Efficient synthesis of N-(ethylcarbamothioyl)-1-naphthamide: X-ray structure, Hirshfeld surface analysis, DFTs, and molecular modelling investigations as selective inhibitor of alkaline phosphatase.

Abstract

Naphthyl Thiourea based derivative N-(ethylcaramothbioyl)-1-naphthamide (NA-MT) was synthesized by freshly prepared 1-naphthoyl isothiocyanate with ethyl amine to afford the products (NA-MT) high purity and characterized via spectroscopic techniques including FTIR, ¹H-NMR, ¹³C-NMR, elemental and HRMS analysis and single crystal X-ray diffraction.
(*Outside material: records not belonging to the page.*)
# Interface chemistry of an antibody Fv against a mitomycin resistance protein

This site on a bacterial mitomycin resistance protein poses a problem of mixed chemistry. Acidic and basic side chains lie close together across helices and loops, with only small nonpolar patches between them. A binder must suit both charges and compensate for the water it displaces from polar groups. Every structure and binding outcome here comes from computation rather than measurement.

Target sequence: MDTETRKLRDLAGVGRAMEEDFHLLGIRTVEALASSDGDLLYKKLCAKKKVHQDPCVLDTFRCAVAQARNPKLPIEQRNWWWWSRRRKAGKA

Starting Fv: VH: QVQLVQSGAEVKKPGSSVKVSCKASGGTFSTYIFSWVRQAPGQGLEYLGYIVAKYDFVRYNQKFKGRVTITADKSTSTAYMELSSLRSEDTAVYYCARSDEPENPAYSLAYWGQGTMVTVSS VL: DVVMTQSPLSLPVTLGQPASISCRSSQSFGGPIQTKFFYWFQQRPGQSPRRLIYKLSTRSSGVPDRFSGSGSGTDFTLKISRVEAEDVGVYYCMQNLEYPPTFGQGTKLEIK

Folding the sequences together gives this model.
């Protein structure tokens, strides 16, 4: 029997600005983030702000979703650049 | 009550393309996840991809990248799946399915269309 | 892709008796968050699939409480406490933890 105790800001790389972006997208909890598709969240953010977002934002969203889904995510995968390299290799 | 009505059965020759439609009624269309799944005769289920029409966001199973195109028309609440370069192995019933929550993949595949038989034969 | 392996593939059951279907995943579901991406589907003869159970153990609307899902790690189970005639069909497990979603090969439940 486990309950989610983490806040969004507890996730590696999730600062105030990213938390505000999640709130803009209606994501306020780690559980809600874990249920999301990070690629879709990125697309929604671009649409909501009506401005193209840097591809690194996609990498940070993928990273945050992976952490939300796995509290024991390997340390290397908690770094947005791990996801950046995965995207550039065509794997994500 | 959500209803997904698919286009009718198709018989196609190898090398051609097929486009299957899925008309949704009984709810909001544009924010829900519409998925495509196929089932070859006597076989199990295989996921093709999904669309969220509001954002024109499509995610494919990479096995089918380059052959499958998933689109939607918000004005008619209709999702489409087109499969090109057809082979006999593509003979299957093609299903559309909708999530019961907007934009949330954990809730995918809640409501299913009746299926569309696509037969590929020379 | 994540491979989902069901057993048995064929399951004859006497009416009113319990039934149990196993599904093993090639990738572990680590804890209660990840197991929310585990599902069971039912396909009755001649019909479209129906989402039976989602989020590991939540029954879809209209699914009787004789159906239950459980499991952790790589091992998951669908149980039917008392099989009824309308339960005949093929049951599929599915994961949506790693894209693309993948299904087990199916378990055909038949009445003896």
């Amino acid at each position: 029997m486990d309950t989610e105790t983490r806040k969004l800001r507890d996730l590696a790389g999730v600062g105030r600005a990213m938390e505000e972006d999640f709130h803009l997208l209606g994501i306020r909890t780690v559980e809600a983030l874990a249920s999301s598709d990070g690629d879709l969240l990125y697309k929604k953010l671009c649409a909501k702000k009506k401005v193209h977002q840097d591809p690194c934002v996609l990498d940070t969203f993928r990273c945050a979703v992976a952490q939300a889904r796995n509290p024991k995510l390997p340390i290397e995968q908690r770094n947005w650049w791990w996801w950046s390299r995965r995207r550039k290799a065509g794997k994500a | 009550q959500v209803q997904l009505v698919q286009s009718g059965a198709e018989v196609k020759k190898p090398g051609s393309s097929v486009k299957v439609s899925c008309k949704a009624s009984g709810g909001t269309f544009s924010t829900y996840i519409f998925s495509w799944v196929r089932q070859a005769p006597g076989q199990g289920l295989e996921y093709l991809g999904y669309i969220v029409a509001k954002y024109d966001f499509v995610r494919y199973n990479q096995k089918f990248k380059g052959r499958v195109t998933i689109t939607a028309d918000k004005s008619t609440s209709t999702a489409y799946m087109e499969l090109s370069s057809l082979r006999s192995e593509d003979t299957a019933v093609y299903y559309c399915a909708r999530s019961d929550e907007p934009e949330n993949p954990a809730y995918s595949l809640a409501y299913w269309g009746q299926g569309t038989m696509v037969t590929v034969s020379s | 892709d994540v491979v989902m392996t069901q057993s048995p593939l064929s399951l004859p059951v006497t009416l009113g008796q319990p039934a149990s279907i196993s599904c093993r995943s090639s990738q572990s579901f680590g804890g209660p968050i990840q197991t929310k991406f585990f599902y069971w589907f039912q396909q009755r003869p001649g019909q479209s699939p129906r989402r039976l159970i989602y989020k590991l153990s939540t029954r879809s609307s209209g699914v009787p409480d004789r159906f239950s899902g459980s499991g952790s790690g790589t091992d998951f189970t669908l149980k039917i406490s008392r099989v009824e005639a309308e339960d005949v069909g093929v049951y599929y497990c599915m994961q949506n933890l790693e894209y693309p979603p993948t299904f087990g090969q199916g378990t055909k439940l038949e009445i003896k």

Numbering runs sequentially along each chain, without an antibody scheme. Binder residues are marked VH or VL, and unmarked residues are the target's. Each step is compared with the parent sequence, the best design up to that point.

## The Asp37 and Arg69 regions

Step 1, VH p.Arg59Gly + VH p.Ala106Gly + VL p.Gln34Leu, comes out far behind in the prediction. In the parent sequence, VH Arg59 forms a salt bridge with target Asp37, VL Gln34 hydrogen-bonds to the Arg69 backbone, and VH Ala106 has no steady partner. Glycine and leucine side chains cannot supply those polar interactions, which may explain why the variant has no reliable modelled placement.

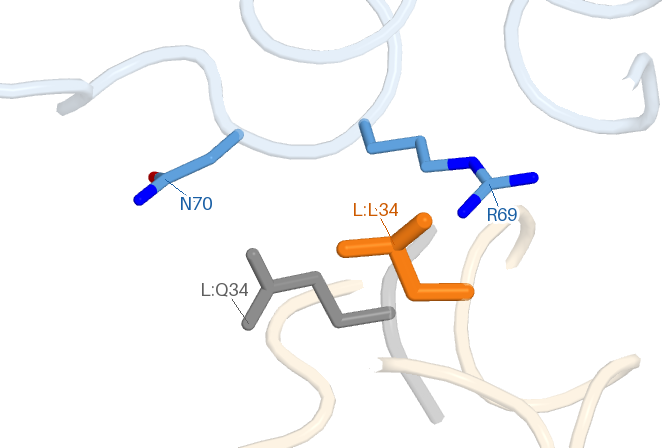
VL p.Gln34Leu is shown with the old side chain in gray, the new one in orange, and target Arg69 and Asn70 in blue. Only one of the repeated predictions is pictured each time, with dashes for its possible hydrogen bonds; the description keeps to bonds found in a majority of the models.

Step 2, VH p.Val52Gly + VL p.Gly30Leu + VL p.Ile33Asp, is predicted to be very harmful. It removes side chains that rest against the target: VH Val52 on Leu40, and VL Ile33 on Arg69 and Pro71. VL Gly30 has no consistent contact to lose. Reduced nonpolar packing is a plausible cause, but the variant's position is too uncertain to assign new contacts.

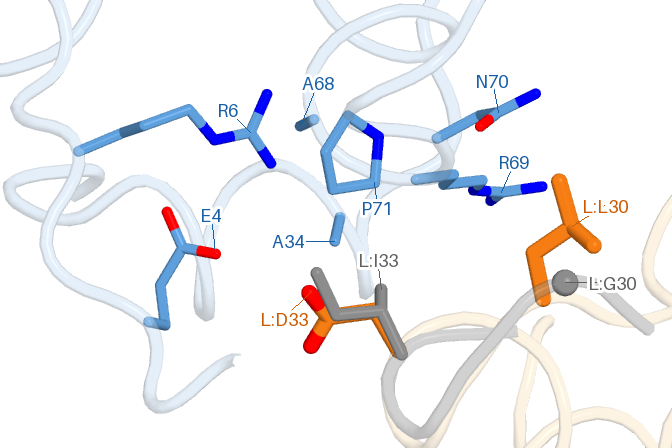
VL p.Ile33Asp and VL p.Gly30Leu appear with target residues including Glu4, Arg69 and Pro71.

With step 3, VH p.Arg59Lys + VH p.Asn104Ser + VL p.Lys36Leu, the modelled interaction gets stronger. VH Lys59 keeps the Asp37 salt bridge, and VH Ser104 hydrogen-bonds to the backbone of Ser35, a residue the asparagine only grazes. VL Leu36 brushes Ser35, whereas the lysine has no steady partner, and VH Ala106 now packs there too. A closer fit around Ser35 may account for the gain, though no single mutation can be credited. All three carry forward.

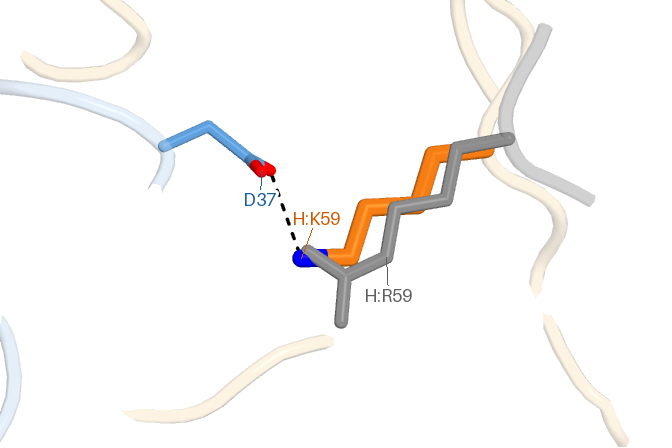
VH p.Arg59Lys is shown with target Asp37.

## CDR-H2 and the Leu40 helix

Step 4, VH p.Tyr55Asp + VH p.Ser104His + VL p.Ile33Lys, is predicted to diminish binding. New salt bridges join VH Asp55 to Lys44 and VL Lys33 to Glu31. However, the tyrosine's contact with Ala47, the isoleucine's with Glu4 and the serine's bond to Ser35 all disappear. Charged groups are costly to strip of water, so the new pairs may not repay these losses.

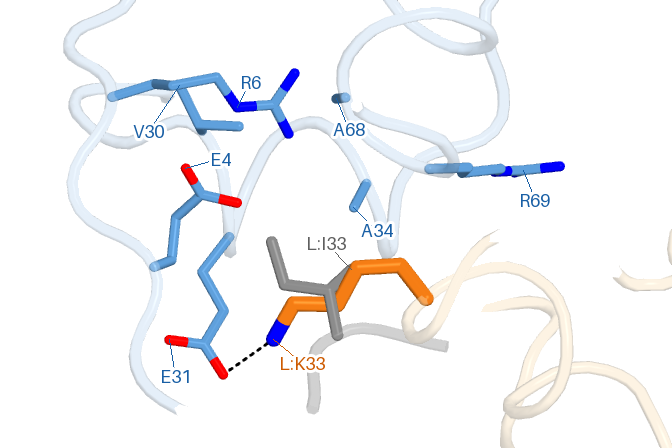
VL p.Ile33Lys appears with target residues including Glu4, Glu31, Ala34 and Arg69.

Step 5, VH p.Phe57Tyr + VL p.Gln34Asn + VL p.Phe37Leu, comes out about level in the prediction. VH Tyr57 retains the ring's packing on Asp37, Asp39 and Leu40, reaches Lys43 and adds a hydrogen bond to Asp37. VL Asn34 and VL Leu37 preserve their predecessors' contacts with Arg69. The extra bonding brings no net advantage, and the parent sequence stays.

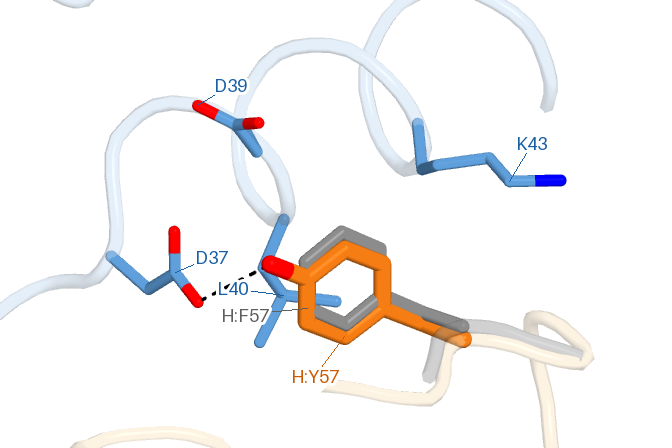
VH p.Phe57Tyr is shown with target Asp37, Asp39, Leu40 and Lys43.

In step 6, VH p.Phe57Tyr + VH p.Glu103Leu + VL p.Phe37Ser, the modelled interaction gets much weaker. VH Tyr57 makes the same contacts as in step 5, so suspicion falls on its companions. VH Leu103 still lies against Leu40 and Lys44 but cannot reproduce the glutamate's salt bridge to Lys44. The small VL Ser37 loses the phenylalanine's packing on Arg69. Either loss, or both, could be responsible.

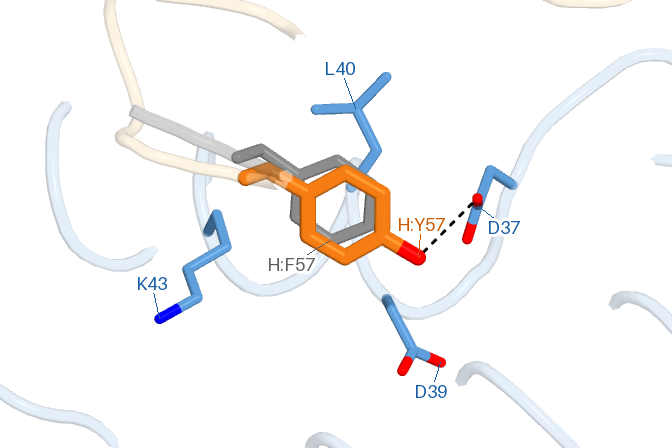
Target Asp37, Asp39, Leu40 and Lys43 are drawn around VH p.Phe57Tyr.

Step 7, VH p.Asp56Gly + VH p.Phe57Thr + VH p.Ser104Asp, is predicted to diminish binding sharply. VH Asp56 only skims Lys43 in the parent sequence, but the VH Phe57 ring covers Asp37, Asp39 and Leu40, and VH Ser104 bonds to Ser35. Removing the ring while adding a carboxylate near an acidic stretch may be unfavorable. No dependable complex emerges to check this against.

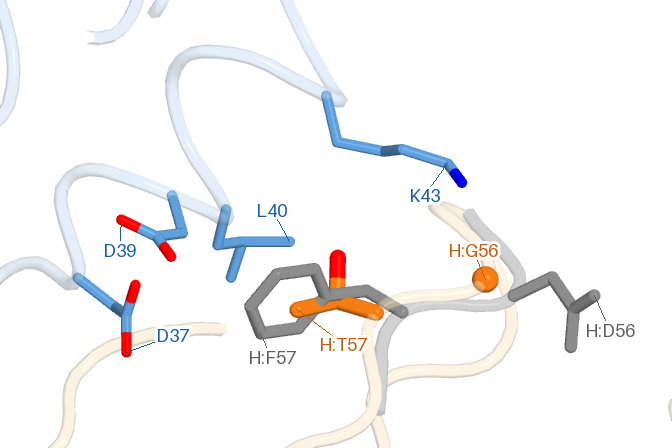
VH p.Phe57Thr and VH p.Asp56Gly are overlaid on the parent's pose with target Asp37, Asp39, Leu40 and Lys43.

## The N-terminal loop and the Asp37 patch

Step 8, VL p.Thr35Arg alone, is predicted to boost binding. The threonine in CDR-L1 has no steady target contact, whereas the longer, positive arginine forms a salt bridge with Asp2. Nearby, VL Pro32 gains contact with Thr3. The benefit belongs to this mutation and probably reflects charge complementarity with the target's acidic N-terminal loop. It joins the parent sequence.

In-vitro analysis showed that the compound (NA-MT) possesses potent inhibitory effect with IC₅₀ = 9.875 ± 0.05 surpassing its reference inhibitor L-phenyl alanine (IC₅₀ = 80.2 ± 1.1) against cIAP. Additionally, the synthesized derivative (NA-MT) underwent an in-depth analysis of its electronic properties and reactivity using Density Functional Theory (DFT) calculations. Evaluations using SwissADME revealed the compound (NA-MT) possess acceptable physicochemical attributes, such as solubility and drug-likeness. Molecular docking studies demonstrated the compound (NA-MT) exhibit strong binding affinities to cIAP, which were further validated via Molecular Dynamics (MD) simulations. These integrated experimental and computational tools highlight the potential therapeutic uses of the synthesized compound, and pave the way for the development of novel pharmacologically active Alkaline phosphatase inhibitors with diverse applications.